Leçons du bord du gouffre nucléaire, de Cuba à Kiev
«Est-ce que vous réalisez que si je fais une erreur dans cette crise, deux cents millions de personnes vont se faire tuer ? »[1] C’est ainsi que le Président américain John Kennedy a décrit sa situation à son porte-parole Pierre Salinger, durant la crise d’octobre 1962. Soixante ans plus tard, face aux menaces nucléaires russes dont l’ombre couvre l’invasion de l’Ukraine, son lointain successeur Joe Biden annonce que « nous n’avons pas fait face à l’hypothèse d’une apocalypse depuis Kennedy et la crise des missiles cubains. »[2] Il nuance dès le lendemain son propos sur l’apocalypse en insistant sur l’incertitude relative à l’issue de l’escalade. Que faire de ces prises de parole ?

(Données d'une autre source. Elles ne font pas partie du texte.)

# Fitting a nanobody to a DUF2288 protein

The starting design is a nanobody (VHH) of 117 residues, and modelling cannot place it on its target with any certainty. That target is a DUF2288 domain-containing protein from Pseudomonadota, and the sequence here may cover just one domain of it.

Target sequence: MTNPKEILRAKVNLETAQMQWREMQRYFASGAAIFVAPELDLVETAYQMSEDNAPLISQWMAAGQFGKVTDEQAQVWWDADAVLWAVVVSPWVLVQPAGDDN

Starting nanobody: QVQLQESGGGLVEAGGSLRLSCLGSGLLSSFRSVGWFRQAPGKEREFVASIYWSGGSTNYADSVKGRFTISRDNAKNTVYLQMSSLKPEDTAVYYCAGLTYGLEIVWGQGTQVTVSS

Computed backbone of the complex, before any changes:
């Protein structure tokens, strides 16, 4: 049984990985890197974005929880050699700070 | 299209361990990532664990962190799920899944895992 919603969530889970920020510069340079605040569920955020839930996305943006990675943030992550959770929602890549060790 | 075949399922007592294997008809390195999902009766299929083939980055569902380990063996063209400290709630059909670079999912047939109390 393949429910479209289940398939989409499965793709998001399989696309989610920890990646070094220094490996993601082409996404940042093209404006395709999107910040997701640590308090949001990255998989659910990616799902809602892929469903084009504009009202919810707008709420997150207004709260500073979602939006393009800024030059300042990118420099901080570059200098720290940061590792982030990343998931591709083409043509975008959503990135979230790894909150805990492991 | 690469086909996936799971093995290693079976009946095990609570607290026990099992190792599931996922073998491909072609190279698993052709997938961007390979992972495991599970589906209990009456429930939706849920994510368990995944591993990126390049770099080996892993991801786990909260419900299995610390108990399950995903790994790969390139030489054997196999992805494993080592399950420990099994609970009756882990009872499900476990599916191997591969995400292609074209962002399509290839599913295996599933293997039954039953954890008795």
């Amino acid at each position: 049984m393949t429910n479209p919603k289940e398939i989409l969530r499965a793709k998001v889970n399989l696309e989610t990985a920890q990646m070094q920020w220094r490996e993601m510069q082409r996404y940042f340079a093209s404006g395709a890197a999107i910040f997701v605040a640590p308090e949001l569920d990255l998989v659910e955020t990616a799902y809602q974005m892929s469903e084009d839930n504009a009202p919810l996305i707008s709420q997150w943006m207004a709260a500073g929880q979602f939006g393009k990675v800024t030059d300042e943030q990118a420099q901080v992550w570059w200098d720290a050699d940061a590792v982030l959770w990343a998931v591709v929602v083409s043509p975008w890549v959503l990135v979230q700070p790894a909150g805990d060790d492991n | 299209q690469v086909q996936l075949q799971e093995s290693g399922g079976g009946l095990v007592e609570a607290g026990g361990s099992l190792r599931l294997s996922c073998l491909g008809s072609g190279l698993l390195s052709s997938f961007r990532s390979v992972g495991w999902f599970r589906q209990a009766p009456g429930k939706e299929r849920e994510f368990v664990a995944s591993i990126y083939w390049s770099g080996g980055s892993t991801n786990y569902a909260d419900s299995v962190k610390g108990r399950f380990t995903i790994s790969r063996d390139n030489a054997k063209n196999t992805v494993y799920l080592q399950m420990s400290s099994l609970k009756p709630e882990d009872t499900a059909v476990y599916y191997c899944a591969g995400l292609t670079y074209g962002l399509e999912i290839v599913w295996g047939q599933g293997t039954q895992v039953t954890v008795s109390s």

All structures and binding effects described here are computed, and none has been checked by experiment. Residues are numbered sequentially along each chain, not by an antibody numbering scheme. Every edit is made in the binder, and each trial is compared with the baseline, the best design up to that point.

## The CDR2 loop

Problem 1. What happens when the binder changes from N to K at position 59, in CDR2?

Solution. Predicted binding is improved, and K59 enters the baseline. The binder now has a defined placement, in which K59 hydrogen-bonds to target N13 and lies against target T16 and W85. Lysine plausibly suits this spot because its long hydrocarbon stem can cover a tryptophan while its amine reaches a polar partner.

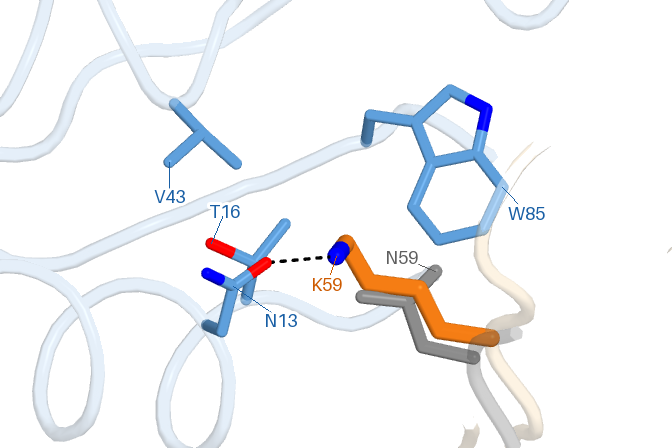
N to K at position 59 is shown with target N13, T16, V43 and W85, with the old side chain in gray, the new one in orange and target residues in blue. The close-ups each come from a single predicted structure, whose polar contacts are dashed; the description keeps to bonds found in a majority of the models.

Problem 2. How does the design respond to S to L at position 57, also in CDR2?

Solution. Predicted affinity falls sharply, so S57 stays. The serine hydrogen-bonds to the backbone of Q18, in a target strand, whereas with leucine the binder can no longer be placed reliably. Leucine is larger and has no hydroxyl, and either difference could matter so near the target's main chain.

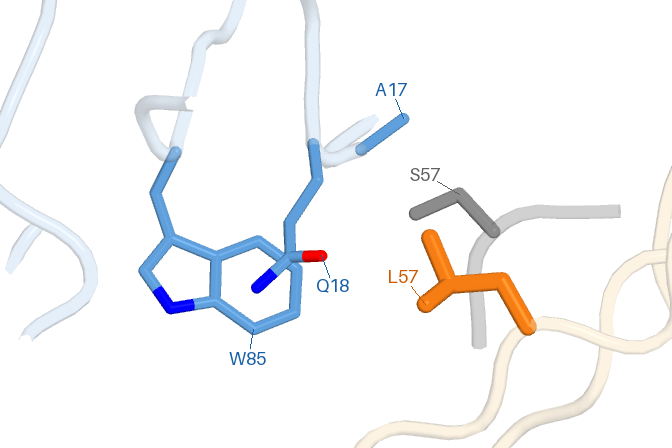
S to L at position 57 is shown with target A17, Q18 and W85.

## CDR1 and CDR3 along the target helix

Alors que les dirigeants de l’OTAN s’engagent également dans une rhétorique nucléaire, que les arsenaux existants demeurent très au-delà de ce qui serait suffisant pour mettre fin à la civilisation telle que nous la connaissons et que nous ne disposons toujours pas de protection contre des frappes nucléaires délibérées, accidentelles ou non-autorisées, il est essentiel d’apprendre des crises nucléaires passées. Cette analyse fait le point sur les résultats de soixante ans de recherche sur la crise de Cuba, la crise nucléaire la plus étudiée, puis se penche plus précisément sur le processus d’apprentissage et les obstacles auxquels il fait face, avant d’en tirer cinq leçons pour la situation en Ukraine, à la lumière des résultats de la recherche indépendante.[3]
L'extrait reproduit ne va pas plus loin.